By the end of the 1700s, many scientists were pondering chemistry’s medical applications. This led to a profusion of anesthetic advancements involving three main players: nitrous oxide, ether, and chloroform. In 1799, English chemist Humphry Davy began experimenting with nitrous oxide, or laughing gas— inhaling it himself and observing its effects on friends. Davy noted that its pain-relieving abilities might make it useful for surgical operations— but it would be decades before that happened.

This was, at least in part, because some surgeons and patients were skeptical of the effectiveness and safety of anesthetic drugs. In 1804, Japanese surgeon Seishū Hanaoka successfully removed a breast tumor from a patient anesthetized with a mix of medicinal herbs. But the news stayed in Japan indefinitely. Eventually, ether started garnering medical attention. It was first formulated centuries before then came to be used recreationally.

During the so-called “ether frolics” of the early 1800s, an American physician noted that the fall he suffered while using ether was painless. In 1842, he etherized a patient and successfully removed a tumor from his neck. In the meantime, dentists finally began recognizing nitrous oxide’s promise. But, in 1845, when an American dentist attempted a public tooth extraction on someone anesthetized with nitrous oxide, he apparently encountered a setback when his patient screamed. It was probably just an insufficient dose— but it was a bad publicity moment for the drug.

Meanwhile, dentists refined ether for tooth extractions. And, in October 1846, an American dentist administered ether to a patient, and a surgeon removed the man’s neck tumor. Two months later, Liston himself performed an upper leg amputation on an etherized patient, who reportedly regained consciousness minutes after and asked when the procedure would begin. Further ether-enabled successes followed from India, Russia, and beyond.

But ether had issues, including unpleasant side effects. Scottish obstetrician James Simpson heard about an alternative anesthetic called chloroform. And, in 1847, he and two colleagues decided to try some themselves and promptly passed out. Soon after, Simpson administered chloroform to one of his patients during childbirth. It quickly gained popularity because it was fast-acting and thought to be side-effect-free— though we now know it’s harmful and probably carcinogenic.

Because anesthetics weren’t yet fully understood, they sometimes had lethal consequences. And some doctors held sexist and racist beliefs that dictated the amount of anesthesia they’d provide, if any at all. American obstetrician Charles Meigs argued that the pain of childbirth was a form of divine suffering and was skeptical that doctors should interfere with it. Throughout the 1840s, American physician James Marion Sims conducted experimental gynecological surgeries without pain relief, primarily upon enslaved Black women.

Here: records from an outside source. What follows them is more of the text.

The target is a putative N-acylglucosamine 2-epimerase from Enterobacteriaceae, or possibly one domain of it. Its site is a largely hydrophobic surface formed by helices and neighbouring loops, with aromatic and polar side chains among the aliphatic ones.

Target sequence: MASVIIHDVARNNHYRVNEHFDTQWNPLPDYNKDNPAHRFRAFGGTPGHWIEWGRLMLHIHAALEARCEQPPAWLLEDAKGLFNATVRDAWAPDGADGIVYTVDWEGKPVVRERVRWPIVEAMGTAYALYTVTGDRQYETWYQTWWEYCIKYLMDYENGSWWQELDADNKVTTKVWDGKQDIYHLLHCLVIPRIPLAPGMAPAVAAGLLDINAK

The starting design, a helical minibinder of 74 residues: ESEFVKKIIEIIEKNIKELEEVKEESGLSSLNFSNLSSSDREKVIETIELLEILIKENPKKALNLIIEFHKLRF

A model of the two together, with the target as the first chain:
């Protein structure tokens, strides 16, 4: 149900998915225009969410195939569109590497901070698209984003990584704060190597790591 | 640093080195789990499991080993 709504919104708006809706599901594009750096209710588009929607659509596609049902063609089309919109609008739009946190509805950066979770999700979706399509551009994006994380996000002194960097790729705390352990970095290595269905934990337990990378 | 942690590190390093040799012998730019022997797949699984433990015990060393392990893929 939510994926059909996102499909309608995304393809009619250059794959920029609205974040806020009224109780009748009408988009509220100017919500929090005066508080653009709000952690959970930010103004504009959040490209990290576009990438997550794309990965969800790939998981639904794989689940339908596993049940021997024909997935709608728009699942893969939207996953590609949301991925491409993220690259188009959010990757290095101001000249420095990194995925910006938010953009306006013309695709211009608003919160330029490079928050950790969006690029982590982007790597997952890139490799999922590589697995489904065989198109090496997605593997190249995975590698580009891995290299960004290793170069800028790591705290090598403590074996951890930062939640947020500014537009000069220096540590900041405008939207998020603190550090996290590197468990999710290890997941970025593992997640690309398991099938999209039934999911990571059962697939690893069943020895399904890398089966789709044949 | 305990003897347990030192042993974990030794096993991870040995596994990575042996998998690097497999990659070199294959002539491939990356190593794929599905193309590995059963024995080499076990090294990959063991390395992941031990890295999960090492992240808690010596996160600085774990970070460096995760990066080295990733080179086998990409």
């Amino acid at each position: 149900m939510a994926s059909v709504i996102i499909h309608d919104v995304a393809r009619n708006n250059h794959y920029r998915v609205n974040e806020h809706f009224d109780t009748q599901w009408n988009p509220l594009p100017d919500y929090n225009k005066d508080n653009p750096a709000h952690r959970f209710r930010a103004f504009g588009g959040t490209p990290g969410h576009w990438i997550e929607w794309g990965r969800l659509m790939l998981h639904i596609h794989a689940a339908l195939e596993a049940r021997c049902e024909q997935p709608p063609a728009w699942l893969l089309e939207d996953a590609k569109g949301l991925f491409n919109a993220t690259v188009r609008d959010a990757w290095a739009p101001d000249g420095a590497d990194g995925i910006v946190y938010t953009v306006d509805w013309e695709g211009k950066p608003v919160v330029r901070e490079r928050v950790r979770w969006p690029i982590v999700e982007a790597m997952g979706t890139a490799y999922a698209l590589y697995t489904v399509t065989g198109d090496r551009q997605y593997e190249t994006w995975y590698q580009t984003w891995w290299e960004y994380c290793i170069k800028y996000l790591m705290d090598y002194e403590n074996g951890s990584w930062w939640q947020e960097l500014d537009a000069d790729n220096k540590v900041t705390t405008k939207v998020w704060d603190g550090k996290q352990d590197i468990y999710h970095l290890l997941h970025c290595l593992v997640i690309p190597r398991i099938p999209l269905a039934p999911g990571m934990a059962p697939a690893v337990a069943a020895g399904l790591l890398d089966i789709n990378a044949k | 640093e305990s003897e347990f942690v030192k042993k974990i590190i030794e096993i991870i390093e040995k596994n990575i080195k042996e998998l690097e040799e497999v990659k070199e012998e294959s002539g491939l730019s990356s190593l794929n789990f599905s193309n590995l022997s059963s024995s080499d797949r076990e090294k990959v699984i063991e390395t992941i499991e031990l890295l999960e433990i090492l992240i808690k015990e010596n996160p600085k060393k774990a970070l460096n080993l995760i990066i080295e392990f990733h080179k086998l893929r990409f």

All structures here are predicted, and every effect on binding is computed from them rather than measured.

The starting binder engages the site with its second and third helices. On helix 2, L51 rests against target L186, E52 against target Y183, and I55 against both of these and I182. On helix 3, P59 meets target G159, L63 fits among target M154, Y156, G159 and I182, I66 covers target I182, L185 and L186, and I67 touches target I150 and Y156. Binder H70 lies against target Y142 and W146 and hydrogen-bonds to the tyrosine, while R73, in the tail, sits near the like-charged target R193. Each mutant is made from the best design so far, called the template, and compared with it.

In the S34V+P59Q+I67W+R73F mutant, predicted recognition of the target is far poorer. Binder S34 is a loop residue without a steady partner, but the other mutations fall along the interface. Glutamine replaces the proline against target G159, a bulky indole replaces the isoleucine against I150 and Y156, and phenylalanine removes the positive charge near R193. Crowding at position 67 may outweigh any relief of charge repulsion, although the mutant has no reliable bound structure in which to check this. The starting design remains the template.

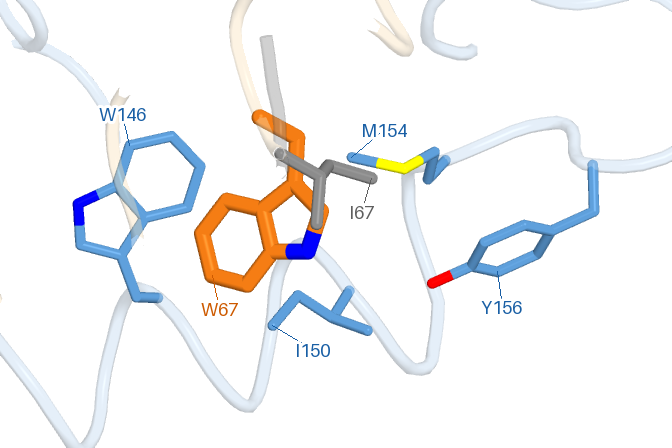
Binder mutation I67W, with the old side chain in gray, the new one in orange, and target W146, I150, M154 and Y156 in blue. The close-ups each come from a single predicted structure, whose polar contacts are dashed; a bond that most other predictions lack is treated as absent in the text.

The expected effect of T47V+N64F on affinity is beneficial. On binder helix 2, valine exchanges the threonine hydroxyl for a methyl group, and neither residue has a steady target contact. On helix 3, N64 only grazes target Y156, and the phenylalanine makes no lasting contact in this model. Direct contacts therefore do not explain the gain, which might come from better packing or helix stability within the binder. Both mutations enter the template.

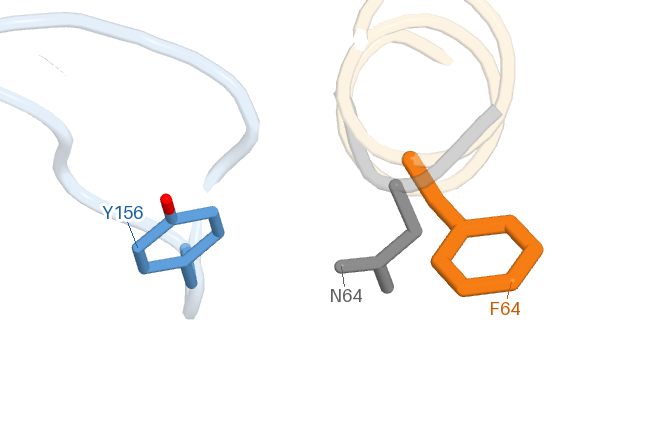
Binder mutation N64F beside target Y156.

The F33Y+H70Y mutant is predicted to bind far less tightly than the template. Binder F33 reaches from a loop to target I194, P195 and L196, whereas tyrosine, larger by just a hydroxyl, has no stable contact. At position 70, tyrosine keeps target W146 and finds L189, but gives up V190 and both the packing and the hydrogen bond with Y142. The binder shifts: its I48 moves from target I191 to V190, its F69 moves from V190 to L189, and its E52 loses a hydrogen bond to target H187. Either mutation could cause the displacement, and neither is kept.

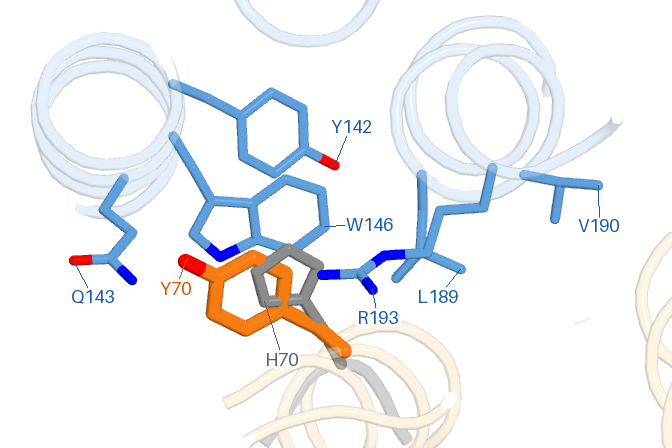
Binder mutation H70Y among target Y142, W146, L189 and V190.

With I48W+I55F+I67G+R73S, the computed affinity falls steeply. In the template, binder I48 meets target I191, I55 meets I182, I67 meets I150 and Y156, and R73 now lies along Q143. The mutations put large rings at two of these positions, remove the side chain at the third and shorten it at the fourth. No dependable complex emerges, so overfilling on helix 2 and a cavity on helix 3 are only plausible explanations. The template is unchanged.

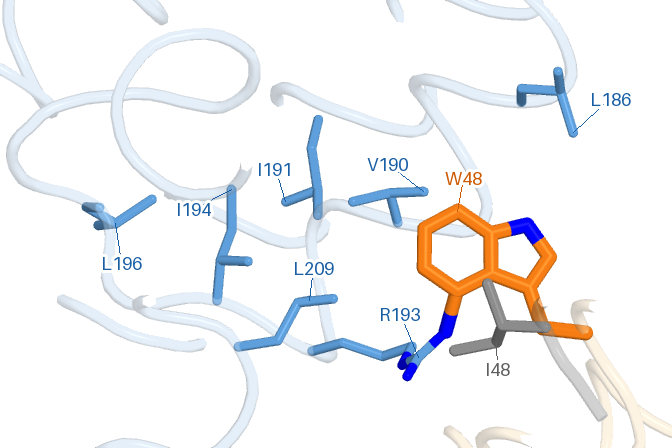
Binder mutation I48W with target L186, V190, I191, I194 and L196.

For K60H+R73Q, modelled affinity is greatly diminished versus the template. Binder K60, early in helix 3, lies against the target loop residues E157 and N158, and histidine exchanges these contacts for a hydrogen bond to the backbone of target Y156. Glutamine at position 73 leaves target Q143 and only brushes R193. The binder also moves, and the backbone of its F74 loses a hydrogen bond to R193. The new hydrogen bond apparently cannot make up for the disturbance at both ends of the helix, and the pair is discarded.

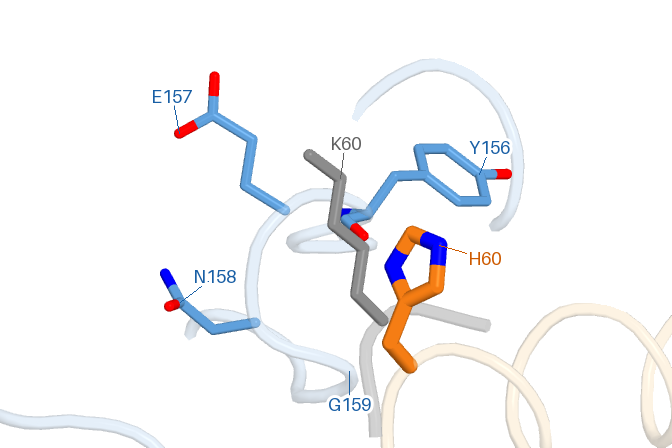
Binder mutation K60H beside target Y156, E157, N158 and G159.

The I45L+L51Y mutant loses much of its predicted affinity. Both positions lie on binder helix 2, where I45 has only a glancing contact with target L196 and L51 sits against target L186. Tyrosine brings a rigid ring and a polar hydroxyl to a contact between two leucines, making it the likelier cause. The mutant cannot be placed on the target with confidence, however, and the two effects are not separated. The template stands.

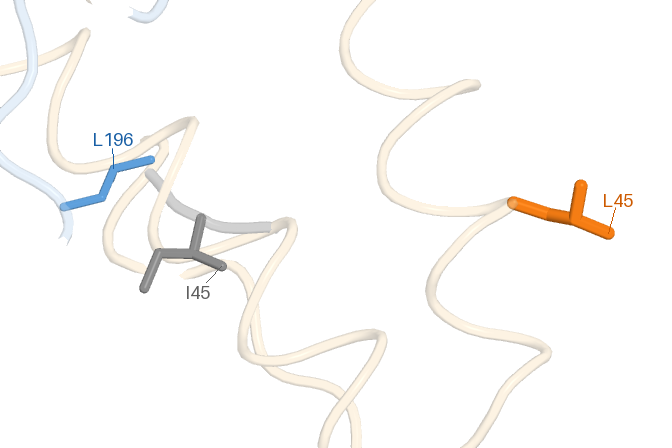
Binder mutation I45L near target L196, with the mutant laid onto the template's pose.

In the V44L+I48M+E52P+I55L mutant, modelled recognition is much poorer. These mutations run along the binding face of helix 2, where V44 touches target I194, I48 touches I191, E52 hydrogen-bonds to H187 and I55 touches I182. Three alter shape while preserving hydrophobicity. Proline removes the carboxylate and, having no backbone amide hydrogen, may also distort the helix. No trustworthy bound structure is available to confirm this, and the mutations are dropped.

By the late 19th century, those who could access anesthetics were undergoing increasingly complex operations, including some that were previously impossible. Chloroform came to be understood as a riskier, more toxic option, and fell out of favor by the early 1900s. Alongside newer drugs, ether and nitrous oxide are still used today— but in modified formulations that are safer and produce fewer side effects, while doctors closely monitor the patient’s state.

Thanks to these advances, speed is not always of the essence and, instead of acute agony, surgery can feel like just a dream.